[[ Material for this exercise, beginning ]]

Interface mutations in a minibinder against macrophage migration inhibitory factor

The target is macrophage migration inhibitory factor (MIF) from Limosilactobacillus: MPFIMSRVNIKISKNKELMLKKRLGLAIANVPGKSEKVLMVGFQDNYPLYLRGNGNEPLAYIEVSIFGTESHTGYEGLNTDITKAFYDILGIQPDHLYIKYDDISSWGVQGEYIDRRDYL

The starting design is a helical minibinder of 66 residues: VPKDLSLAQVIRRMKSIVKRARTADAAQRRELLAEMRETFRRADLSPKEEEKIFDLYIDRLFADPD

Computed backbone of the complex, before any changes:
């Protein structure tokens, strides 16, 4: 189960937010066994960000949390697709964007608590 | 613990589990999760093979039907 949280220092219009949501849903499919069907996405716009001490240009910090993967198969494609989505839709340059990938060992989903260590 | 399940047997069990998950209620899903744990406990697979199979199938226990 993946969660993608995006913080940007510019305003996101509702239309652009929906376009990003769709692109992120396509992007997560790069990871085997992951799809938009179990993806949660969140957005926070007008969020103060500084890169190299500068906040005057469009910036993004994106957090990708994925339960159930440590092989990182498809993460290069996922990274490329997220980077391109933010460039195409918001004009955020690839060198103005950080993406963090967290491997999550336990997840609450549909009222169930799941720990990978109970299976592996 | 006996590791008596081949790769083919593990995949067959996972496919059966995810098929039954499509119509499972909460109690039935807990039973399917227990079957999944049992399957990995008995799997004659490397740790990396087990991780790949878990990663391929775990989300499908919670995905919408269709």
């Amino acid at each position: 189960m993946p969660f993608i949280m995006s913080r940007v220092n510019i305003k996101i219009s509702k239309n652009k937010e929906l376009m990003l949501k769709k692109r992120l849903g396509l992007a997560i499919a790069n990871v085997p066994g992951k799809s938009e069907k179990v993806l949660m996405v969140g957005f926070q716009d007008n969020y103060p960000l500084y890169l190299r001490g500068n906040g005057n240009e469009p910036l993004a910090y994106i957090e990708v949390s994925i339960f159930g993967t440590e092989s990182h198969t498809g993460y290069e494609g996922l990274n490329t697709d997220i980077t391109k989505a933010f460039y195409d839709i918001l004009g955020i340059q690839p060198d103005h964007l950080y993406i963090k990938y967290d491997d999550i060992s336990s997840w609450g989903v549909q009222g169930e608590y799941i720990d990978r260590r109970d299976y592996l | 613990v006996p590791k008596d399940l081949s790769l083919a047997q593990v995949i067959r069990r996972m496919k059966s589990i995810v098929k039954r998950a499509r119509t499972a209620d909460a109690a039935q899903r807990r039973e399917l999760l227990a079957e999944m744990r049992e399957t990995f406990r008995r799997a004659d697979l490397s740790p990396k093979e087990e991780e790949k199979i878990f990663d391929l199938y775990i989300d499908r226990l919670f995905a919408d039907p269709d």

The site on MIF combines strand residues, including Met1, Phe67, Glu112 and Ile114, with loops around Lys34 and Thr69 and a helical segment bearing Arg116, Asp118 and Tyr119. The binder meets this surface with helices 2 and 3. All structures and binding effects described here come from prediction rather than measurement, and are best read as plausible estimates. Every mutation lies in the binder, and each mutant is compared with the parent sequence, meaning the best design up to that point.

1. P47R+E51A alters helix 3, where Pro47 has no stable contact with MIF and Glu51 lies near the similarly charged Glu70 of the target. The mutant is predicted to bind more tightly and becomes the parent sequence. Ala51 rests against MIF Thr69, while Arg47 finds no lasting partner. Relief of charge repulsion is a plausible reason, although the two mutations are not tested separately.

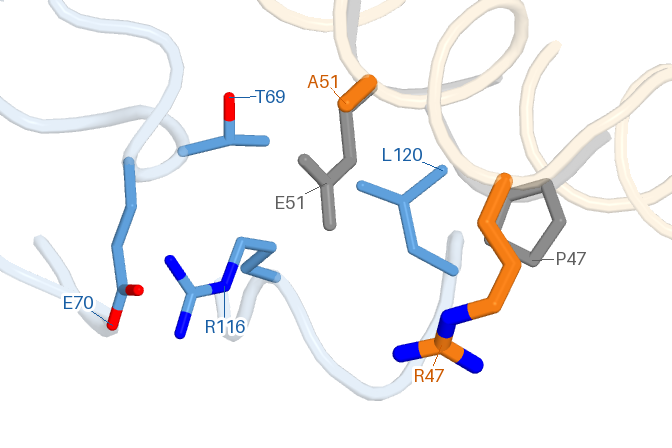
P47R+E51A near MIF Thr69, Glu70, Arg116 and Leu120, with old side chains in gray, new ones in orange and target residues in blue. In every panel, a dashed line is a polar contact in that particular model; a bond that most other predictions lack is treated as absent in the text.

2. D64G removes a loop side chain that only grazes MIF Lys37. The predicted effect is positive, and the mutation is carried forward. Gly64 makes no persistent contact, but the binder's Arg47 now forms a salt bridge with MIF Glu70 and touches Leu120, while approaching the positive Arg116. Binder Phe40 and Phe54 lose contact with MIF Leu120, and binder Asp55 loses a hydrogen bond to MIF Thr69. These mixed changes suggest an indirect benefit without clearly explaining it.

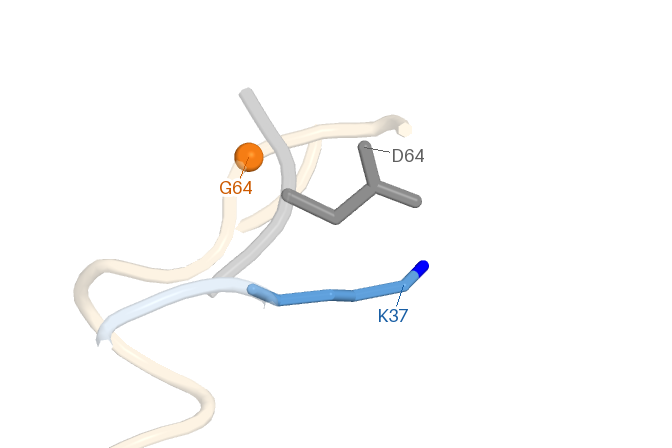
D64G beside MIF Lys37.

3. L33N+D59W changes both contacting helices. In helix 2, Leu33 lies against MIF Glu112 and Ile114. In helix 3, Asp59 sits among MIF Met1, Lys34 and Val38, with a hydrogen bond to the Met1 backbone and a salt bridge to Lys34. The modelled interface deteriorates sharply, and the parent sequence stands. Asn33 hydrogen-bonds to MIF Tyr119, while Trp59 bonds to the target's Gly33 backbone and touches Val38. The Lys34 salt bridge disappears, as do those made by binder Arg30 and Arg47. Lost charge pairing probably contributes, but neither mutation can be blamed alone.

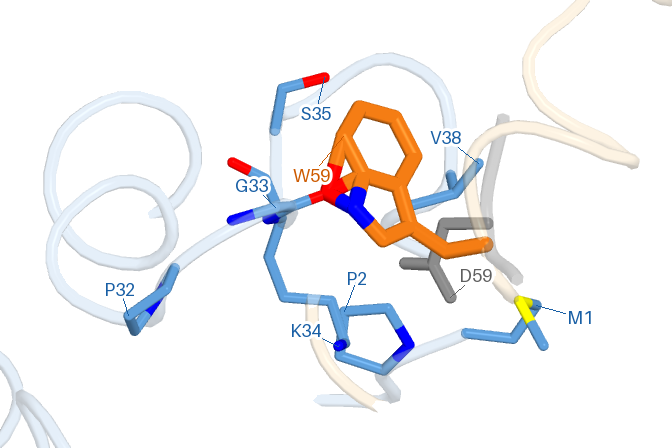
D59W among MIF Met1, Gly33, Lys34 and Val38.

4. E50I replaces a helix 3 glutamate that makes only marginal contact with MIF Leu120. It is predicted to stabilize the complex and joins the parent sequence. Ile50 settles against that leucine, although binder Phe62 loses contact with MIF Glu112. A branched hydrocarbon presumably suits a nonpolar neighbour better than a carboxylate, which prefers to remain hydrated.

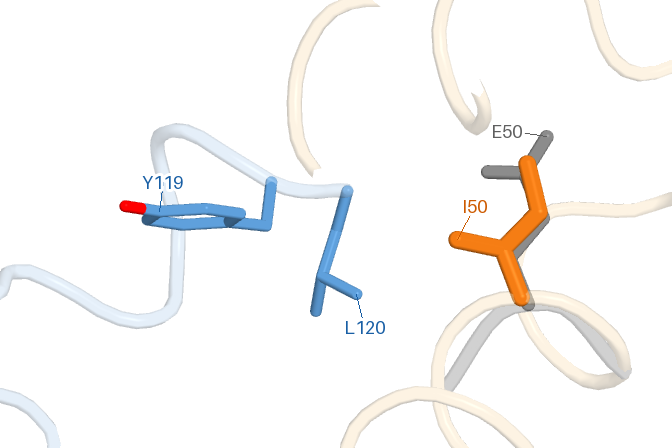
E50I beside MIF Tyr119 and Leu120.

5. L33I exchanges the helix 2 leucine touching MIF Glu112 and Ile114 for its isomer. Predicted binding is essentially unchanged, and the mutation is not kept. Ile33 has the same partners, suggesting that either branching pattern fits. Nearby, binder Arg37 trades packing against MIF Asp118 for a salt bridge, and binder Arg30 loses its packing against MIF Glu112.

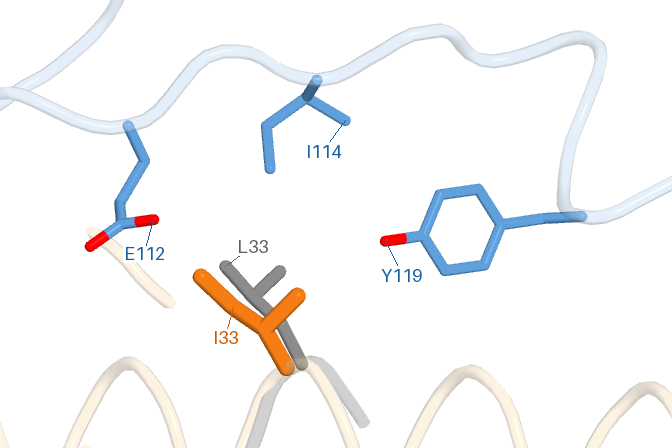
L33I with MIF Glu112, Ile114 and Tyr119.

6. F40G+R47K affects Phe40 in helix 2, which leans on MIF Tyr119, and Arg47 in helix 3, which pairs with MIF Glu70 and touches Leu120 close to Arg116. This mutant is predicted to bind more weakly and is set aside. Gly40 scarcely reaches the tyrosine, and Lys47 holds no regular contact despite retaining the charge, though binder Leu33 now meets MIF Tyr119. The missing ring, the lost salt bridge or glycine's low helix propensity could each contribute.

[[ Material for this exercise, end ]]

Answer with the number alone after working out how many lines in the records contain the string "meets".

2